Our world is awash in words. I bale my inbox like the Sorcerer’s Apprentice, frantic not to drown. More than a few friends have turned jimmied hydrants, including yours truly. Between authors I revere and friends I love, it’s impossible to keep up – who has time to read a book? I doubt people talk more than before, but we publish more, and electronics preserve our utterances. Digitized words never die, they mass into mountains, which search engines can sort through and AI summarize with dizzying alacrity. It’s nice that so many have their say, but with so many saying, fewer get heard by more than their intimates. That I contribute to this problem makes it no less a problem. At my testudinal reading rate, it would take me the better part of a year to read all I’ve published during that period – and I’m just one! What a mercy to zip my trap! Only I can’t. I have too much to say in too little time, I can no more arrest these secretions than the other sorts. To expect anyone to read all I send is cruel and greedy – even Jane sometimes has trouble keeping up.

How to cope with this predicament, which will only worsen, as social media mavens turn non-stop glossolalics? I blush to dispatch these paragraphs – but the inquiry’s interesting, no?

Absence of a shared text corrodes communication instead of encouraging it. Having one holy book or common literary canon puts a people – literally – on the same page. Sharing stories facilitates conversation and binds us closer. We like those who are like us.

These days, everybody’s reading something different. Jane and I read the same news – alas! – but seldom the same literature. We’d have more to talk about if we did. Critiques of books one will never read are unlikely to entice.

Substack, the ingenious publishing platform which disperses these words (and those of seventeen thousand other spouters), is organized around the principle of authors embracing and promoting other authors’ work. I’m all for it, I “like” a lot. But the more I like and am liked, the more pressure I feel to reciprocate the kindness, leaving me less time to conceive and compose. My fidgety attention is shattered by chatter. While I feel guilty if I don’t reply thoughtfully to a thoughtful response, too much chatter transforms me into a chatterbox, not worth reading.

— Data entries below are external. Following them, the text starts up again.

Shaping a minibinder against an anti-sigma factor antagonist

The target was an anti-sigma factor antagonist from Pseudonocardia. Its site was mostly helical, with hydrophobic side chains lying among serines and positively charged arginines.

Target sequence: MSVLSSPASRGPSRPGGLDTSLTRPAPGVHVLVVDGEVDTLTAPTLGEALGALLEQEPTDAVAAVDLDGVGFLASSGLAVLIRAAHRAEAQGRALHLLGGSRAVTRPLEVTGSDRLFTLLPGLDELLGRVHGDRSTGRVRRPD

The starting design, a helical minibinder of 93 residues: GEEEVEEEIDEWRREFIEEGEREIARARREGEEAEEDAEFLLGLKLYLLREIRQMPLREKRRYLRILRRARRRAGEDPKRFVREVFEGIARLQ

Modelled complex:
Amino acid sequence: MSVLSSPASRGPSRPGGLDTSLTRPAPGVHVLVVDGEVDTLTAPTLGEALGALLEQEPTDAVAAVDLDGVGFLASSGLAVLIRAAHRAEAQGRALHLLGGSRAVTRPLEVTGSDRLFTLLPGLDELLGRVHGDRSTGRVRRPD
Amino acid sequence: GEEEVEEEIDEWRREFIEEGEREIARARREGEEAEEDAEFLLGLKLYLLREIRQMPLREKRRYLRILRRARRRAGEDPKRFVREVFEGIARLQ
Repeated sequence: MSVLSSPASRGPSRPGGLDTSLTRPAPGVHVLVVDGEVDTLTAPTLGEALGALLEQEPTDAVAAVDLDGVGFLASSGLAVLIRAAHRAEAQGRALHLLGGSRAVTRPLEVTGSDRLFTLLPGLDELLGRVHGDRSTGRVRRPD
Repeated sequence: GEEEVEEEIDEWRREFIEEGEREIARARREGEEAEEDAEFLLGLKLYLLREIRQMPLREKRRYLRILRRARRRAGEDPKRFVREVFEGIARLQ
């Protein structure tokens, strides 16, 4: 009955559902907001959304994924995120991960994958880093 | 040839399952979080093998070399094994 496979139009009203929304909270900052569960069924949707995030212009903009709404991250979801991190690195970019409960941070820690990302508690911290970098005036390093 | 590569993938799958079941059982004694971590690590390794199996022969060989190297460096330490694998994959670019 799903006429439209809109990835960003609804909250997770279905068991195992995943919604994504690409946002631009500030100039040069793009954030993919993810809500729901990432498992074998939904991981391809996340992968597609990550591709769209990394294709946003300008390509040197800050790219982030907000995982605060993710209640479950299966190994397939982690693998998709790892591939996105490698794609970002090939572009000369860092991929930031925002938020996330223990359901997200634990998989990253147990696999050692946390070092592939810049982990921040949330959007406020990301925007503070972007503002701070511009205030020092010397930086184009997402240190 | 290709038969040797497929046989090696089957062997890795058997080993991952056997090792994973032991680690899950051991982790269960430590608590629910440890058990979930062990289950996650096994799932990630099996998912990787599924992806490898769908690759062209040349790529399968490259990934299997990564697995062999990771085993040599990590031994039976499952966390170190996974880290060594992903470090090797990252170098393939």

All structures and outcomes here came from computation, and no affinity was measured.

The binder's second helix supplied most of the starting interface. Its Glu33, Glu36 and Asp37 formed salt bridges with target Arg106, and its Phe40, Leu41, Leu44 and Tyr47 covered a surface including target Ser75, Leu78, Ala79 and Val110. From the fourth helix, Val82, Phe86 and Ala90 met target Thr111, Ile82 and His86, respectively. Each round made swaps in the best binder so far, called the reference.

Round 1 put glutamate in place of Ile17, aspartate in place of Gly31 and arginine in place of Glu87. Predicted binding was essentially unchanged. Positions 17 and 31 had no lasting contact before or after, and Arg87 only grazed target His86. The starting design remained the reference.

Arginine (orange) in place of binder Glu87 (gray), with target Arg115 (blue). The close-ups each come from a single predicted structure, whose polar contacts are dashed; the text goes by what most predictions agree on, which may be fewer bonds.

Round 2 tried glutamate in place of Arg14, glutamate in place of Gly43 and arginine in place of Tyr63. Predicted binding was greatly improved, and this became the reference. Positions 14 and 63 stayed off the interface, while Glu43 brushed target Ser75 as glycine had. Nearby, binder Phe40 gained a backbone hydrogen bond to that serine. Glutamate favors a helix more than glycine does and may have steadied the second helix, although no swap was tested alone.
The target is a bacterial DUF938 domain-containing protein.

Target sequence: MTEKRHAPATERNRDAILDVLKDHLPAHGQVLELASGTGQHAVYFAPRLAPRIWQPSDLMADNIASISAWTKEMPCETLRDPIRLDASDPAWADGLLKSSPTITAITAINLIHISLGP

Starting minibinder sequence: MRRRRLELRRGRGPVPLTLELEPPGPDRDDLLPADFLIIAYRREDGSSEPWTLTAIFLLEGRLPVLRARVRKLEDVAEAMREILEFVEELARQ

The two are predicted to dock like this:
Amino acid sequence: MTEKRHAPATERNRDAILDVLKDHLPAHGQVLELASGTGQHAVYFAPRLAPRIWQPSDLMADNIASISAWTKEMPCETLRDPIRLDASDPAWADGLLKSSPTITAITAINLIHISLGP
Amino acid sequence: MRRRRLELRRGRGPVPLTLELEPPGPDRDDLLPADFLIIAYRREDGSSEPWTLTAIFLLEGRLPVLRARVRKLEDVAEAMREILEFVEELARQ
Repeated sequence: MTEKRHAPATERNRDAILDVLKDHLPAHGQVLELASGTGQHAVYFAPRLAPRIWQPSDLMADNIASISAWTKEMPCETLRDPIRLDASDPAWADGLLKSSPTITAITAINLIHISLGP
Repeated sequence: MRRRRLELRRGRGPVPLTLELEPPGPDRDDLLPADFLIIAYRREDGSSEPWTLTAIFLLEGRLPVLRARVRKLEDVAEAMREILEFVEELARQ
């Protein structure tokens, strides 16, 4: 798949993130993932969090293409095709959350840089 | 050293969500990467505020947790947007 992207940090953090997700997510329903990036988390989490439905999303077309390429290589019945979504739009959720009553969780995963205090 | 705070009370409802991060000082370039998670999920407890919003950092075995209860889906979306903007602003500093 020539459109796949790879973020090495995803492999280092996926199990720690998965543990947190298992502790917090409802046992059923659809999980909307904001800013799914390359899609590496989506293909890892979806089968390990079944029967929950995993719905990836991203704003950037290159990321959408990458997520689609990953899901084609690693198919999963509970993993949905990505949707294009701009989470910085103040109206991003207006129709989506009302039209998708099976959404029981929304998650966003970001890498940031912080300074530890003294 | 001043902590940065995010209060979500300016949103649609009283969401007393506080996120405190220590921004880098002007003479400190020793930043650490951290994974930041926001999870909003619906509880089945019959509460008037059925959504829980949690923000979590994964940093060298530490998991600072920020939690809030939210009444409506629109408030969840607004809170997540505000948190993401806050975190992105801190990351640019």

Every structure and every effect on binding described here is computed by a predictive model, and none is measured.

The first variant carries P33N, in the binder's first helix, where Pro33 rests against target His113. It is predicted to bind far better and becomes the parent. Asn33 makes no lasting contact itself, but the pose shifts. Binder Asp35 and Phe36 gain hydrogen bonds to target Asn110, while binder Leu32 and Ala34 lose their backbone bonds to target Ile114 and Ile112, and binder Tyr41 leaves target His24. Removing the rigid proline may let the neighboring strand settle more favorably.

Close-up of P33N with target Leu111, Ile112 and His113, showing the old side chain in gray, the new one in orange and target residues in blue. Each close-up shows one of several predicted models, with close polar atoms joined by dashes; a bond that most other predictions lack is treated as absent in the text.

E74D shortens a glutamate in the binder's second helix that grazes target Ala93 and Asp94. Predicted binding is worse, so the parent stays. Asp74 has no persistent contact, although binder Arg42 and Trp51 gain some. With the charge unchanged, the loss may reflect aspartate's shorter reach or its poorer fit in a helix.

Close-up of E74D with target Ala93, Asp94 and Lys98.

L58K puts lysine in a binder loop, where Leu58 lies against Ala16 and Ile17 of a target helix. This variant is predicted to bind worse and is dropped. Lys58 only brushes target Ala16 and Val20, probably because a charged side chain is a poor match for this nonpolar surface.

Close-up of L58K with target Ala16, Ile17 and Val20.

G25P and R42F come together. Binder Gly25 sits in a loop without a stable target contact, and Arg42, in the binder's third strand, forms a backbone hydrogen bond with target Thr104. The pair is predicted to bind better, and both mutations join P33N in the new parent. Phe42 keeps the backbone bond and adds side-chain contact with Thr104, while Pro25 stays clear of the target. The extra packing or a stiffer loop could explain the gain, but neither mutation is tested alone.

Thoreau, as you may recall, is my main man. Since college my psyche has followed his lead. But Thoreau was a misanthrope, who slammed his door on the world, to discover from the silence what he thought. That’s not me! My nature is affectionate, convivial, gregarious – that’s my idea anyway. I’d perish without playfellows. Only my form of play – writing – is solitudinous. I write to be with people I can’t be with if I’m to write. A conundrum.

I’ve no idea how to address this verbiage crisis. I flail furiously to stay afloat, then, like an exhausted swimmer, quit trying, and let myself sink. Longing to be a part, I must live apart. How can I invite you to read me while I refuse to read you because I haven’t time? The nerve!

One happy effect of too many words is to vanquish pride: how can one molecule be vain amidst so many? A second is to persuade us to write for the right reason – because we want to, not because the world insists. A third is to goad me to write with all my might – to the edge of page: the competition for your attention is too stiff!